» What is expected: Write out, word for word and with no pictures, each line below from the one containing "User: Binder Met24, in" through the one containing "Advisor: They're a", both included, and no other line.

(Stored data)

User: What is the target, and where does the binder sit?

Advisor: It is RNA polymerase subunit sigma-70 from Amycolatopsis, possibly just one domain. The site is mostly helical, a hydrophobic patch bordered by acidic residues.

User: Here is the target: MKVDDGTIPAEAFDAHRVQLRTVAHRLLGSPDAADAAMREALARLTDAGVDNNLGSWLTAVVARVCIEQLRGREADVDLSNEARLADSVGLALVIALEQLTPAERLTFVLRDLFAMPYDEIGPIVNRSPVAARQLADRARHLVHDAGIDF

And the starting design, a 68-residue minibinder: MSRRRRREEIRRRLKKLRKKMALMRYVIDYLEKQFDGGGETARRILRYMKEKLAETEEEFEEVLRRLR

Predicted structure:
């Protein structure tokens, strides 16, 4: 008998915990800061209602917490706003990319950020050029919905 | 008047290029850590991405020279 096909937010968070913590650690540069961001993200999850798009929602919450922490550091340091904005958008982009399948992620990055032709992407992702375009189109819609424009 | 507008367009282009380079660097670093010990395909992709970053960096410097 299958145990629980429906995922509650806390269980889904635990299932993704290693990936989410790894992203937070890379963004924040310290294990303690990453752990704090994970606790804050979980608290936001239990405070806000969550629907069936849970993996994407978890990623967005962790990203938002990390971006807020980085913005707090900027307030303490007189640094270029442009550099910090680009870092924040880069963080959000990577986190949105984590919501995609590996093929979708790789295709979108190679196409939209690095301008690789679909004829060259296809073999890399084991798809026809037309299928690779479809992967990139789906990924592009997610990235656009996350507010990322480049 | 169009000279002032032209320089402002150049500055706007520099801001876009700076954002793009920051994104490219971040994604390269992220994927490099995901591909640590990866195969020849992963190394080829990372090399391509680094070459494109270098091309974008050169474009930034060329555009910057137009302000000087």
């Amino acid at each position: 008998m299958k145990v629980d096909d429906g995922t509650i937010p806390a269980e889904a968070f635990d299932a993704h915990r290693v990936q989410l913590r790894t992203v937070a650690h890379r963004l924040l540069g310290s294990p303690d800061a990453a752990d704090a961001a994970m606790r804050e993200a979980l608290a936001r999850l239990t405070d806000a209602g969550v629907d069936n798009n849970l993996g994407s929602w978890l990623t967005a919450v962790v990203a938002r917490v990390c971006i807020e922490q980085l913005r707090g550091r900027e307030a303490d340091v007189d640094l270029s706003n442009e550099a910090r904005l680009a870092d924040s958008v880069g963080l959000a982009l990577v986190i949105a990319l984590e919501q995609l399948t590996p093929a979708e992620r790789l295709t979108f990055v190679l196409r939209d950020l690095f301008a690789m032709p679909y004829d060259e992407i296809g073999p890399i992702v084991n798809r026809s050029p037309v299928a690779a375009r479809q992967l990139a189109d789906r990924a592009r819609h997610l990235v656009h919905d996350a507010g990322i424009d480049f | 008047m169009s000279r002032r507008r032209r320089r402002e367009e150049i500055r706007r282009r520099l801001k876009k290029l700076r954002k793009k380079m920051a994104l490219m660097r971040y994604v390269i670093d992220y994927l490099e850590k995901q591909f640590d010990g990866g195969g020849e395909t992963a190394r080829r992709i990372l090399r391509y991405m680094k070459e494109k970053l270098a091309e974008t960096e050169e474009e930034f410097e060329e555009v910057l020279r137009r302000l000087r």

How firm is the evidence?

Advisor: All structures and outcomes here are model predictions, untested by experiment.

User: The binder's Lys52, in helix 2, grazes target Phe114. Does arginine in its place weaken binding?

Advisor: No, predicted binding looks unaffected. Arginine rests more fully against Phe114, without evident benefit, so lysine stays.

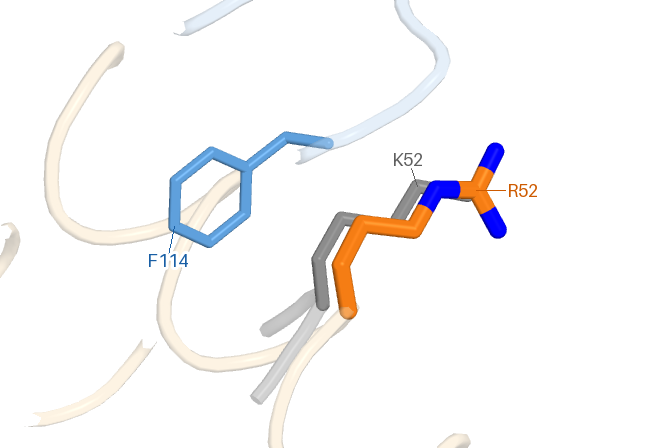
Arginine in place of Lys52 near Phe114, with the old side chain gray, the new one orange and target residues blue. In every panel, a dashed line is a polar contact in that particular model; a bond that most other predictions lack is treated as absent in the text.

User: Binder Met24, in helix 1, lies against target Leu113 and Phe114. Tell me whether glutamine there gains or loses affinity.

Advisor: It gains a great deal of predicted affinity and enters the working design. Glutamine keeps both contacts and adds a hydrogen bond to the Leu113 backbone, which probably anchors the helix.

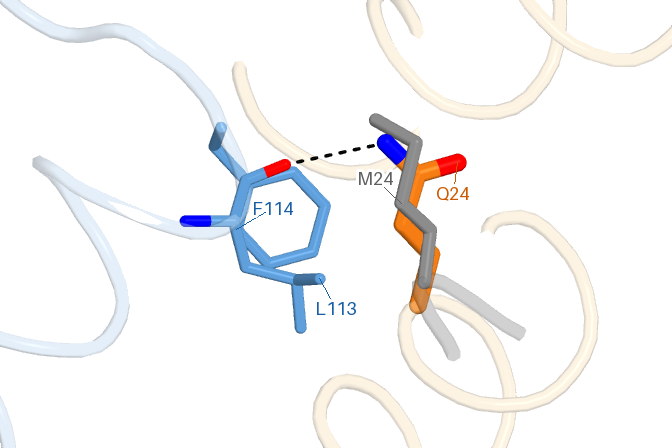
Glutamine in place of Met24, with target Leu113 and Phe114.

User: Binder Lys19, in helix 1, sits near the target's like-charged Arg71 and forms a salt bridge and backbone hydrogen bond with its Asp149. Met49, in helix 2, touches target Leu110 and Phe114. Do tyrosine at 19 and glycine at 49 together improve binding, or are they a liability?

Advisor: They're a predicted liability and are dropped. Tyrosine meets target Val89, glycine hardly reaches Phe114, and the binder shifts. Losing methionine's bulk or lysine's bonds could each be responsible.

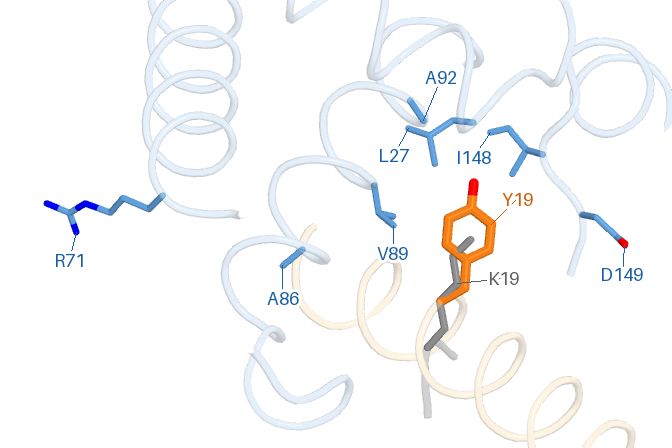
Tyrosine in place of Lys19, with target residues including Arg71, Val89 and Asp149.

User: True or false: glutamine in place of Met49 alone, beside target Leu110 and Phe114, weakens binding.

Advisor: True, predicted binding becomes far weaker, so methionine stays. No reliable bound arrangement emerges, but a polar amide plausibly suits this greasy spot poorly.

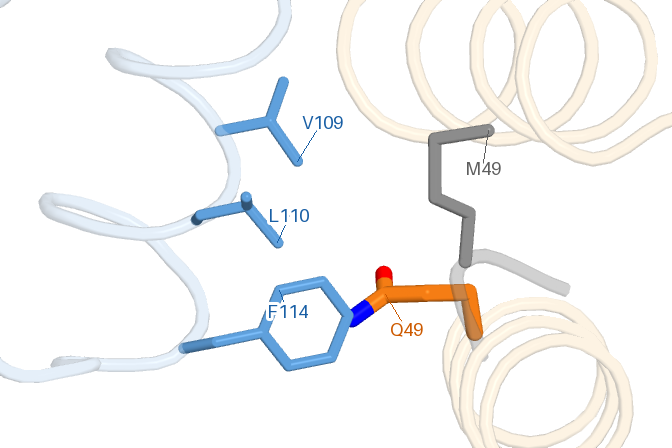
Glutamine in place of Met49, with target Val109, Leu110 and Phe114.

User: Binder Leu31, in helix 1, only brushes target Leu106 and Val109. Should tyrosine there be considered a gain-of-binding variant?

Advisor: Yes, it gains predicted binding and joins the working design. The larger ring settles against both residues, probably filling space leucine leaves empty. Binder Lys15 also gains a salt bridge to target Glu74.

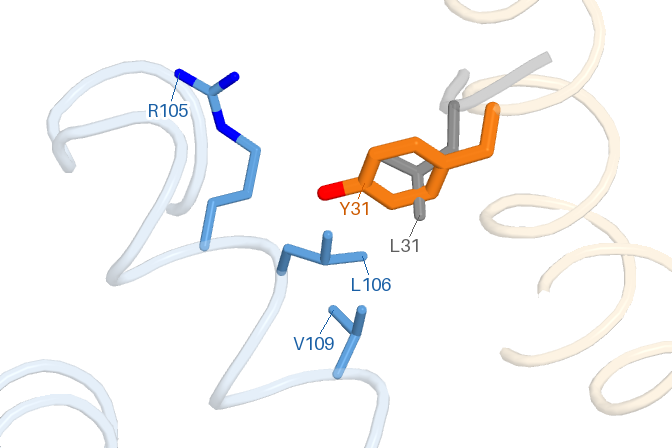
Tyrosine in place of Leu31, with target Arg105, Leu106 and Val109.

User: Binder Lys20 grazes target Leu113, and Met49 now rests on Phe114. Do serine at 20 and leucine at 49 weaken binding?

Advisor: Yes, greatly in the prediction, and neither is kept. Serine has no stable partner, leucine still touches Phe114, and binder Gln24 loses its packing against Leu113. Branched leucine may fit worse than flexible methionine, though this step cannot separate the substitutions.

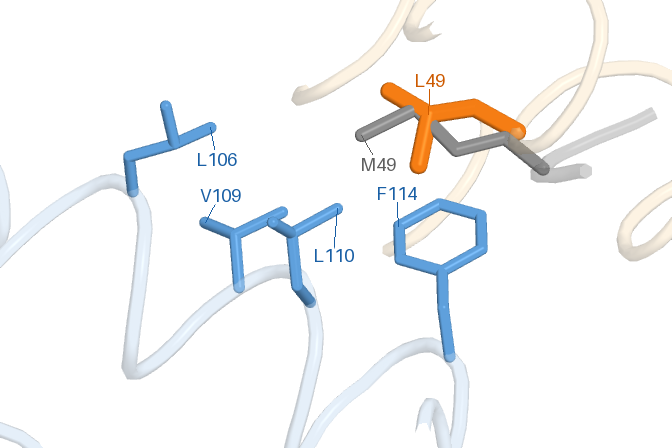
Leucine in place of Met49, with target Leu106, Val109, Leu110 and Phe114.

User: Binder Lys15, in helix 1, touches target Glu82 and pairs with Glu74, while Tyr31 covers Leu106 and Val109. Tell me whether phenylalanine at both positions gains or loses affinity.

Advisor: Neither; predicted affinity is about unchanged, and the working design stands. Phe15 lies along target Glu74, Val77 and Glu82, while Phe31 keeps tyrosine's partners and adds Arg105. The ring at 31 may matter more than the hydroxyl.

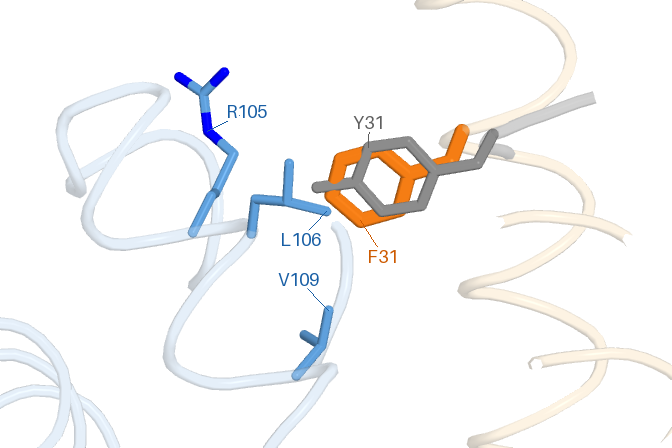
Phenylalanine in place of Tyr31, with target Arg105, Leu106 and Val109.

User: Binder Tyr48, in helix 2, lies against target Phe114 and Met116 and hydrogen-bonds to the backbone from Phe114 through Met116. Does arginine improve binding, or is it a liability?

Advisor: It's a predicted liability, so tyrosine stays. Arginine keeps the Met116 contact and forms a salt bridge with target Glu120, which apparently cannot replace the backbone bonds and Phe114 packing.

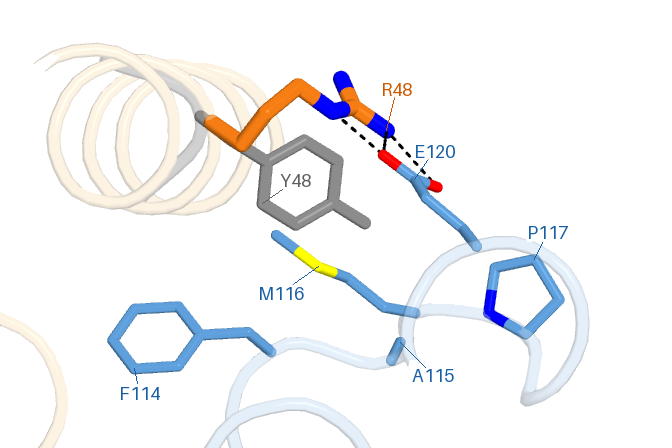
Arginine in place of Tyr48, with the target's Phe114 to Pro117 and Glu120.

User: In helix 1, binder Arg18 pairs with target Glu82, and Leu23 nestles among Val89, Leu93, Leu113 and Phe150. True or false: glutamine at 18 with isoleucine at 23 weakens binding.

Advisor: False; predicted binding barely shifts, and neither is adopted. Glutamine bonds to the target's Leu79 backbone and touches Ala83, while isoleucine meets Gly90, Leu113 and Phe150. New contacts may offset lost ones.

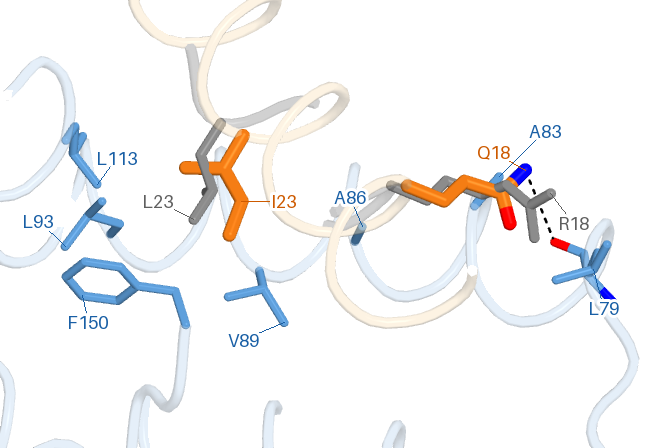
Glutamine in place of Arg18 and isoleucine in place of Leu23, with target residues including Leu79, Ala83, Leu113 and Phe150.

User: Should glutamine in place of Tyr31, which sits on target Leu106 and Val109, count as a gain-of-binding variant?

» Written response:
User: Binder Met24, in helix 1, lies against target Leu113 and Phe114. Tell me whether glutamine there gains or loses affinity.

Advisor: It gains a great deal of predicted affinity and enters the working design. Glutamine keeps both contacts and adds a hydrogen bond to the Leu113 backbone, which probably anchors the helix.

Glutamine in place of Met24, with target Leu113 and Phe114.

User: Binder Lys19, in helix 1, sits near the target's like-charged Arg71 and forms a salt bridge and backbone hydrogen bond with its Asp149. Met49, in helix 2, touches target Leu110 and Phe114. Do tyrosine at 19 and glycine at 49 together improve binding, or are they a liability?

Advisor: They're a predicted liability and are dropped. Tyrosine meets target Val89, glycine hardly reaches Phe114, and the binder shifts. Losing methionine's bulk or lysine's bonds could each be responsible.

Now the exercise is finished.